Canopy Growth Corporation reported fiscal third‑quarter 2026 revenue of C$74.5 million, a 47% beat over the consensus estimate of roughly C$50.6 million. The figure matches the company’s own guidance and represents a 4% year‑over‑year increase in cannabis net revenue, driven by stronger demand in Canada’s adult‑use and medical segments.

The company posted a net loss of C$0.18 per share, missing the consensus estimate of C$‑0.04 by 0.14 CAD. The miss reflects higher operating costs and a one‑time restructuring charge, offsetting the benefit of a 49% reduction in loss compared with the same quarter a year earlier. The adjusted EBITDA loss narrowed 17% year‑over‑year to C$3.2 million, indicating improved cost discipline despite margin compression.
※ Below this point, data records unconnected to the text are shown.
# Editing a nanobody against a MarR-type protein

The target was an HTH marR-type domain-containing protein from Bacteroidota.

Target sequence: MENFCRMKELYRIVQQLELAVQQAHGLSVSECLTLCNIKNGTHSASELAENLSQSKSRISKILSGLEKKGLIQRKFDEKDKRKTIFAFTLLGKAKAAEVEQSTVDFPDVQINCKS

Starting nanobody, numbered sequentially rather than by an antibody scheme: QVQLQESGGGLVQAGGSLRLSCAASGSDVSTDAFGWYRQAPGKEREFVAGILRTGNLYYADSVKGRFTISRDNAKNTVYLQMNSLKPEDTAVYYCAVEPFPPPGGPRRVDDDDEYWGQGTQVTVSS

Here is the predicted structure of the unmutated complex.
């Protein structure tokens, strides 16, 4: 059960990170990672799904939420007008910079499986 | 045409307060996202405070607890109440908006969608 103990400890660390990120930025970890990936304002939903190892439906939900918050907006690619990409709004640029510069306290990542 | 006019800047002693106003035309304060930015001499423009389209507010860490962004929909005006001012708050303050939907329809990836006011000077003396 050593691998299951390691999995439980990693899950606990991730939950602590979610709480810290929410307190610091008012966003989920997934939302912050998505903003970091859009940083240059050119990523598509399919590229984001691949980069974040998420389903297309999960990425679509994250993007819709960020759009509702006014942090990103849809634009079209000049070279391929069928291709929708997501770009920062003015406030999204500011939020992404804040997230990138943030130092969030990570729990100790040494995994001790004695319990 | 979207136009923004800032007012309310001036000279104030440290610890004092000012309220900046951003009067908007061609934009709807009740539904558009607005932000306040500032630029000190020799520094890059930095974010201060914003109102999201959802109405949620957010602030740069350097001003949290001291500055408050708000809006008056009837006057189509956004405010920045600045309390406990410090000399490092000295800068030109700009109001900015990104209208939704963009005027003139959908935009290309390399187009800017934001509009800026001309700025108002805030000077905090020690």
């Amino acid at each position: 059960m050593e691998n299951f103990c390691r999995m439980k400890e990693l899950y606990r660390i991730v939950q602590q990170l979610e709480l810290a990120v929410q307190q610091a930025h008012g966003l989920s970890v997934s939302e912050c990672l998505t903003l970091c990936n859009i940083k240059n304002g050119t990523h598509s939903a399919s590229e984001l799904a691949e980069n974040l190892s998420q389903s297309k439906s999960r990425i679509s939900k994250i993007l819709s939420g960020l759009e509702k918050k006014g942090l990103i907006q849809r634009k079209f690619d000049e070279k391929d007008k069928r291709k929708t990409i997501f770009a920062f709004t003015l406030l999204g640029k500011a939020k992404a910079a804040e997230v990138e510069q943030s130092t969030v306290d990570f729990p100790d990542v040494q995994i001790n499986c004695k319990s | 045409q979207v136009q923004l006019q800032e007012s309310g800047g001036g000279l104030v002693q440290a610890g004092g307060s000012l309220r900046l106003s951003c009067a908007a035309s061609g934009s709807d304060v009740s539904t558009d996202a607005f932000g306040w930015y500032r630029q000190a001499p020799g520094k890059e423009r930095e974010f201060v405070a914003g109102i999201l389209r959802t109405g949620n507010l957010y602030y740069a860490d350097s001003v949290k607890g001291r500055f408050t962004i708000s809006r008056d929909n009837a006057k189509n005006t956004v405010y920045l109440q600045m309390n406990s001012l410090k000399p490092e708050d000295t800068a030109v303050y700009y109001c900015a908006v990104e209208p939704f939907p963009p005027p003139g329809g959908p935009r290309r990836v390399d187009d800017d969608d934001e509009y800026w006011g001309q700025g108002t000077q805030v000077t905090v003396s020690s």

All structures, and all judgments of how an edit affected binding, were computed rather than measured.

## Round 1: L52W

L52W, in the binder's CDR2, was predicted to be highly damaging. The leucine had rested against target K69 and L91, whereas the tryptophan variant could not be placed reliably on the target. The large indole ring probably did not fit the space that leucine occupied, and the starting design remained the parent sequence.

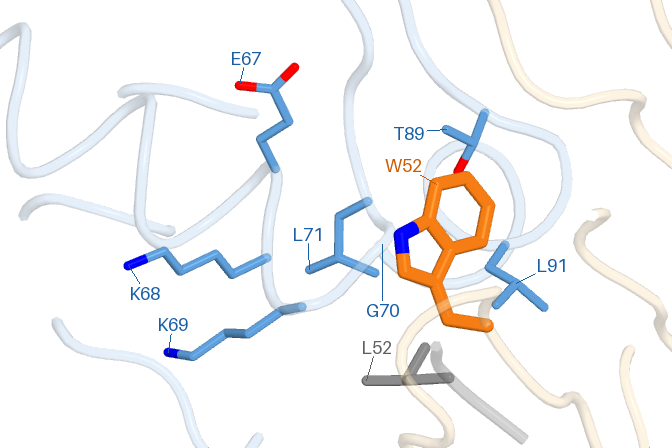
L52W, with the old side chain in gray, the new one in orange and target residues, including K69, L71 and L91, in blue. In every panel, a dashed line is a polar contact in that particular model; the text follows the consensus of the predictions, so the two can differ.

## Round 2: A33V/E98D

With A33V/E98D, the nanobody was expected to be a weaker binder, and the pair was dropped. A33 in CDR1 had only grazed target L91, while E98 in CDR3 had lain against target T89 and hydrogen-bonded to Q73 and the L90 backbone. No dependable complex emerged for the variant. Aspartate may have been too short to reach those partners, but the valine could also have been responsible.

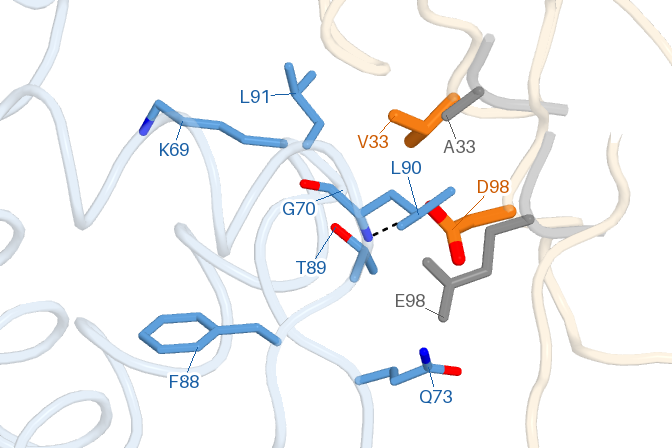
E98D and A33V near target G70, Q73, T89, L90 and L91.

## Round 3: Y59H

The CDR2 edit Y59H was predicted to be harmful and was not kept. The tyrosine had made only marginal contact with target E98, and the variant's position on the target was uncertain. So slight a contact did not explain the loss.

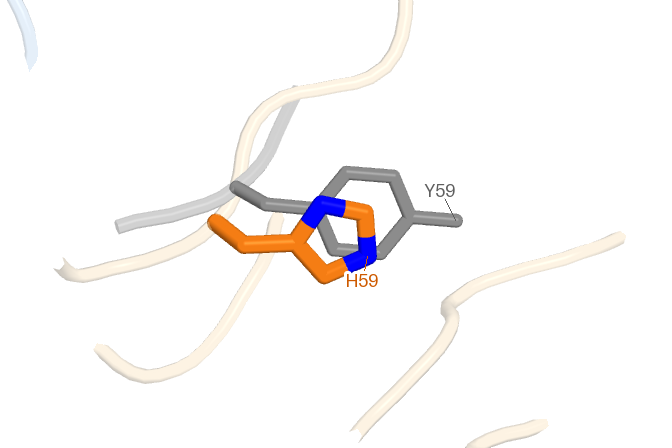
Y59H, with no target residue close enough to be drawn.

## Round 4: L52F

Canadian adult‑use revenue rose 8% to C$23 million, while Canadian medical cannabis revenue grew 15% to the same amount. International cannabis revenue fell 31% to C$12 million, largely due to supply‑chain disruptions in Europe. Storz & Bickel generated C$23 million in net revenue, up 45% sequentially, driven by seasonal demand and a new product launch. Gross margin contracted to 29% from 32% year‑over‑year, reflecting lower margins in both cannabis and Storz & Bickel segments.

Management highlighted that the company’s cost‑control program has begun to pay off, with operating expenses falling 12% year‑over‑year. The company remains on track to achieve positive adjusted EBITDA in fiscal 2027, a target that signals confidence in its leaner operating model. The acquisition of MTL Cannabis is expected to broaden the company’s product portfolio and enhance scale in key markets.

CEO Luc Mongeau said the quarter “reflects improving fundamentals and a more focused, integrated operating model across the business, led by strength in Canada.” CFO Tom Stewart added that the “decisive cost‑reduction actions” have strengthened the company’s financial position and will position it for positive adjusted EBITDA in 2027.”